Con l’entrata in vigore del Decreto Legislativo n. 96/2026, che recepisce la Direttiva UE 2023/970 sulla parità retributiva, cambia il quadro degli obblighi per le imprese italiane in materia di trasparenza salariale e contrasto alle discriminazioni di genere.
Parità retributiva, nuove regole dal 7 giugno: obblighi differenziati
A fare chiarezza sulle nuove disposizioni è la circolare n. 3/2026 della Fondazione Studi Consulenti del Lavoro, che analizza gli effetti della riforma e individua gli adempimenti applicabili in base alla dimensione aziendale.
La novità principale riguarda le imprese di minori dimensioni. Le aziende con meno di 50 dipendenti restano escluse dagli obblighi di comunicazione periodica dei divari retributivi di genere e dalla procedura di valutazione congiunta delle retribuzioni, prevista per le organizzazioni di maggiori dimensioni. Non si applica inoltre l’obbligo di rendere trasparenti i criteri utilizzati per la progressione economica del personale.
Trasparenza salariale già dalla selezione del personale
Se da un lato le micro e piccole imprese sono escluse dagli adempimenti più complessi, dall’altro dovranno adeguarsi alle nuove regole che disciplinano le fasi di ricerca e selezione del personale.
Tra gli obblighi introdotti dalla riforma figura la necessità di comunicare ai candidati la retribuzione prevista per la posizione offerta o la relativa fascia salariale.

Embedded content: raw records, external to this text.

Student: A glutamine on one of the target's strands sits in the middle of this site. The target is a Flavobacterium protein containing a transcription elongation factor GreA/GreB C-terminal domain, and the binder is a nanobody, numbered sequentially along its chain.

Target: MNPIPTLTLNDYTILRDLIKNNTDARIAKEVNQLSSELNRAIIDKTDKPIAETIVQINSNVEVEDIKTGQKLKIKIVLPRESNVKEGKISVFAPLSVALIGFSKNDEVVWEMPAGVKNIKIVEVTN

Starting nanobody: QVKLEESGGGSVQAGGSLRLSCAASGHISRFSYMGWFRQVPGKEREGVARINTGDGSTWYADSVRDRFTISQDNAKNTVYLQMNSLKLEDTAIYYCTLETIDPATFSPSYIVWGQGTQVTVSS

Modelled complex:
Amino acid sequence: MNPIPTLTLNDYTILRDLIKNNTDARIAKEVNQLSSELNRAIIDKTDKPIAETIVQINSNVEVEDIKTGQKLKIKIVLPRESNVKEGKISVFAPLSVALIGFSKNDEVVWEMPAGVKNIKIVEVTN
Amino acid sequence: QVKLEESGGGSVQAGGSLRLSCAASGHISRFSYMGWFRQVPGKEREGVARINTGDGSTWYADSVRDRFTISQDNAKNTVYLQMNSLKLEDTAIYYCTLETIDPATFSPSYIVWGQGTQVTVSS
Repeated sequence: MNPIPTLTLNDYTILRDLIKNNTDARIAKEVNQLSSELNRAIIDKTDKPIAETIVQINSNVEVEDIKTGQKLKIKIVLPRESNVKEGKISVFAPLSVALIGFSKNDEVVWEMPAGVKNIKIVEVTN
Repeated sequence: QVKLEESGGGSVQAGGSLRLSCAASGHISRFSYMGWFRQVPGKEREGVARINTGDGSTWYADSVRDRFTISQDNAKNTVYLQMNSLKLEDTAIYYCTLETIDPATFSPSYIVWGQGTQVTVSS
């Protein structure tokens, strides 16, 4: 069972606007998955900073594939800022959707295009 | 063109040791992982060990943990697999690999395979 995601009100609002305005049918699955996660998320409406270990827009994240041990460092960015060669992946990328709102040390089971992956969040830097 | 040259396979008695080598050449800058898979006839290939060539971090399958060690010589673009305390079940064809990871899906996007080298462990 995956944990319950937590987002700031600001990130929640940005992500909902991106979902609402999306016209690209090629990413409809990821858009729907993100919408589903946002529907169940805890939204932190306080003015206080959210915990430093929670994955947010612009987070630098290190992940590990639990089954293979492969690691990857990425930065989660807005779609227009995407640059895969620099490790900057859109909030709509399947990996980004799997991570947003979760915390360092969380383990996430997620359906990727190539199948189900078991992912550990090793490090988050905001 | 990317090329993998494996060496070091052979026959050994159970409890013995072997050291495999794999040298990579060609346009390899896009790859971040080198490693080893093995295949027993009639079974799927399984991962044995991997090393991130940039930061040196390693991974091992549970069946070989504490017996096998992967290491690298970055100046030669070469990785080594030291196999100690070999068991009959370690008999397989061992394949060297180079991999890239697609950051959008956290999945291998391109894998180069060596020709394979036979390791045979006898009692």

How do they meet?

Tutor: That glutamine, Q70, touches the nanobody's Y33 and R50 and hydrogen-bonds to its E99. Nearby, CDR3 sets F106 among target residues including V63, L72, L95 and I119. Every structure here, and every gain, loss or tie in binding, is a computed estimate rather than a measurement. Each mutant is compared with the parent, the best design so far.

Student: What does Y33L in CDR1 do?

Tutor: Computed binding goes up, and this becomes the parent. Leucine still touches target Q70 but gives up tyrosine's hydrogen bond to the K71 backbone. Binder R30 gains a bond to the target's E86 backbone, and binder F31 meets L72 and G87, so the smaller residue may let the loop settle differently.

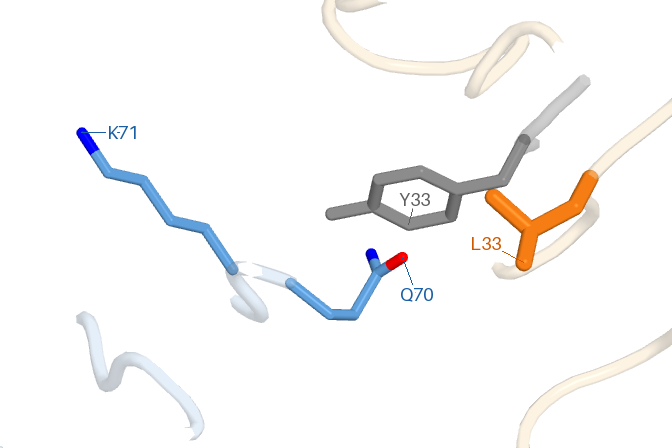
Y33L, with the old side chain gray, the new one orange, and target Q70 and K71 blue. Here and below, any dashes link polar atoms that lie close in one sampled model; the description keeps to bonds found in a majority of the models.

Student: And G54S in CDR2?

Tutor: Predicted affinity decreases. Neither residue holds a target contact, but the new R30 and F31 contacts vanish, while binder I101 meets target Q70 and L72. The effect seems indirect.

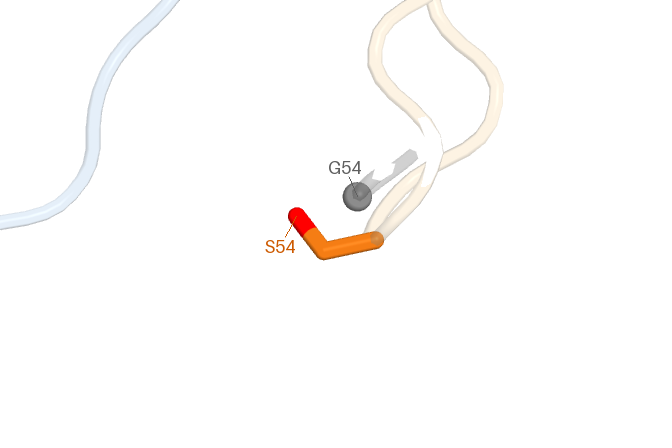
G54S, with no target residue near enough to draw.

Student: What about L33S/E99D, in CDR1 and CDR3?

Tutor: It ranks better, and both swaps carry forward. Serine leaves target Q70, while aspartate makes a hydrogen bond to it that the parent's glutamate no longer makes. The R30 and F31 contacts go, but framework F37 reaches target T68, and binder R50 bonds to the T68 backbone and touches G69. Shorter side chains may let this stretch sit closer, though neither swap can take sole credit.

Contestualmente viene vietato ai datori di lavoro richiedere informazioni sugli stipendi percepiti in precedenti rapporti di lavoro.

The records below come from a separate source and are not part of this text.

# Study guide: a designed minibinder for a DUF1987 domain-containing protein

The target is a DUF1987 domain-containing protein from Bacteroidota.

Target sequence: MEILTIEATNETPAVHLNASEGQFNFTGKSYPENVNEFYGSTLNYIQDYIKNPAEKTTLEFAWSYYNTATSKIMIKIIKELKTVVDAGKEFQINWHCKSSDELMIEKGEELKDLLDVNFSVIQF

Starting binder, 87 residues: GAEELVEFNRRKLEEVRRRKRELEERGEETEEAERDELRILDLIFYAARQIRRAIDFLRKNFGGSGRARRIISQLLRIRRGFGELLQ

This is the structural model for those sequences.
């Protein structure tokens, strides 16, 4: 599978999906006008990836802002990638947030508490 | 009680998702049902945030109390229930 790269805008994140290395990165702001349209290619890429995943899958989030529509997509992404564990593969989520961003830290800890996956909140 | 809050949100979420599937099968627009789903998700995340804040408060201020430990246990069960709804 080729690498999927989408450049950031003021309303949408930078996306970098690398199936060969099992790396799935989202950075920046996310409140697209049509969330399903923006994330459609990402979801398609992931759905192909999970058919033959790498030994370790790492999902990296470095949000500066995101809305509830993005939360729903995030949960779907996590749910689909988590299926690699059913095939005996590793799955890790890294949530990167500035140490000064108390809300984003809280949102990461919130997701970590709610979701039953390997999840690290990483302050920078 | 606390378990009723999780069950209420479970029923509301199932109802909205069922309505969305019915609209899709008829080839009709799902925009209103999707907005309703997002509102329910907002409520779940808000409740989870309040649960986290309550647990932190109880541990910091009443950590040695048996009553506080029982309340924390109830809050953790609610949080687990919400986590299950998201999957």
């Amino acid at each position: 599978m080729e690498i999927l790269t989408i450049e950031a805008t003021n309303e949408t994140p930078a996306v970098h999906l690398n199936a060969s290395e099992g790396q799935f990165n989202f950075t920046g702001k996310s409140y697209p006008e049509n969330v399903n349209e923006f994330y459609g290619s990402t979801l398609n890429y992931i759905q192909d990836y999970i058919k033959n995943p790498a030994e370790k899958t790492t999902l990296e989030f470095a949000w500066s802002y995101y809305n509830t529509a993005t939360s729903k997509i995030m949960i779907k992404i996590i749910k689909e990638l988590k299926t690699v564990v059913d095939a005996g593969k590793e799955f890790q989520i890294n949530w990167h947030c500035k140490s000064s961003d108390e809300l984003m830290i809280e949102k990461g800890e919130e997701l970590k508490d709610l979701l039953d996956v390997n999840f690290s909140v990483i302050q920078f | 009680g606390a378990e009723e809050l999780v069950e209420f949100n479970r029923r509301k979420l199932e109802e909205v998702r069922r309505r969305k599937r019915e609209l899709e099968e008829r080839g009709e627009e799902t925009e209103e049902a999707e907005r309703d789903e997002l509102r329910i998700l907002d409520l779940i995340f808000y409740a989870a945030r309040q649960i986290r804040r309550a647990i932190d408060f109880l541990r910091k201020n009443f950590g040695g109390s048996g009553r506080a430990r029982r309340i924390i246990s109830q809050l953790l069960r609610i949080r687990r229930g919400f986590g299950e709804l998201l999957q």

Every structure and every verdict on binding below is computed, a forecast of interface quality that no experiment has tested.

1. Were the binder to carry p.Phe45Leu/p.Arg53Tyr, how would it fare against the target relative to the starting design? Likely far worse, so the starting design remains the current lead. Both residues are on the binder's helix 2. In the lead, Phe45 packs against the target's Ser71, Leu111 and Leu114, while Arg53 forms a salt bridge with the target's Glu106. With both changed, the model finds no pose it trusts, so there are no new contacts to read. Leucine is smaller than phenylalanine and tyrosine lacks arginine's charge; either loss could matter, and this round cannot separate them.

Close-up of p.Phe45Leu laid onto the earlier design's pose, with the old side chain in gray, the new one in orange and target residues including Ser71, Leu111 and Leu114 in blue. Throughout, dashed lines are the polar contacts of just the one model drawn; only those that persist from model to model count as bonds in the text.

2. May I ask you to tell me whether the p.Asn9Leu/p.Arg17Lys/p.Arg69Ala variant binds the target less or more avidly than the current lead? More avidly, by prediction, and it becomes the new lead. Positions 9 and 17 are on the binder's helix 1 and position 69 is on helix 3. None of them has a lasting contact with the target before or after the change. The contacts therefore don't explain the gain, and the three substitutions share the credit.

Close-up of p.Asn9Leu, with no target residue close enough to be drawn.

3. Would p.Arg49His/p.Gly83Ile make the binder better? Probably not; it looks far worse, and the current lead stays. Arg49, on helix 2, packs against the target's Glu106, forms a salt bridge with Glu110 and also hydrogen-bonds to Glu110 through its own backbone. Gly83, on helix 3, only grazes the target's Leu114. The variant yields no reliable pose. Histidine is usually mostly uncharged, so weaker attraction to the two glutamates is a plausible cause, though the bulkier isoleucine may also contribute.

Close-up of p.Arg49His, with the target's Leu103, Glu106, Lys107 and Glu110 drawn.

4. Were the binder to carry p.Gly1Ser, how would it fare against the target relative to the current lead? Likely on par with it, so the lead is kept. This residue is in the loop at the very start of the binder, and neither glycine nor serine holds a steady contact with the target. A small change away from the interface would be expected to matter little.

L’obiettivo perseguito dal legislatore europeo è evitare che eventuali disparità salariali pregresse continuino a riflettersi nel percorso professionale dei lavoratori e favorire una maggiore equità nelle trattative economiche.
Nuovi diritti informativi per i lavoratori
La normativa rafforza anche il diritto dei dipendenti ad accedere alle informazioni retributive.
I lavoratori potranno richiedere dati sui livelli salariali medi delle categorie professionali comparabili, nel rispetto delle disposizioni in materia di privacy e protezione dei dati personali.
Si tratta di uno degli strumenti più innovativi introdotti dalla direttiva europea, finalizzato a rendere maggiormente verificabile l’eventuale presenza di differenze retributive non giustificate tra uomini e donne che svolgono lo stesso lavoro o un lavoro di pari valore.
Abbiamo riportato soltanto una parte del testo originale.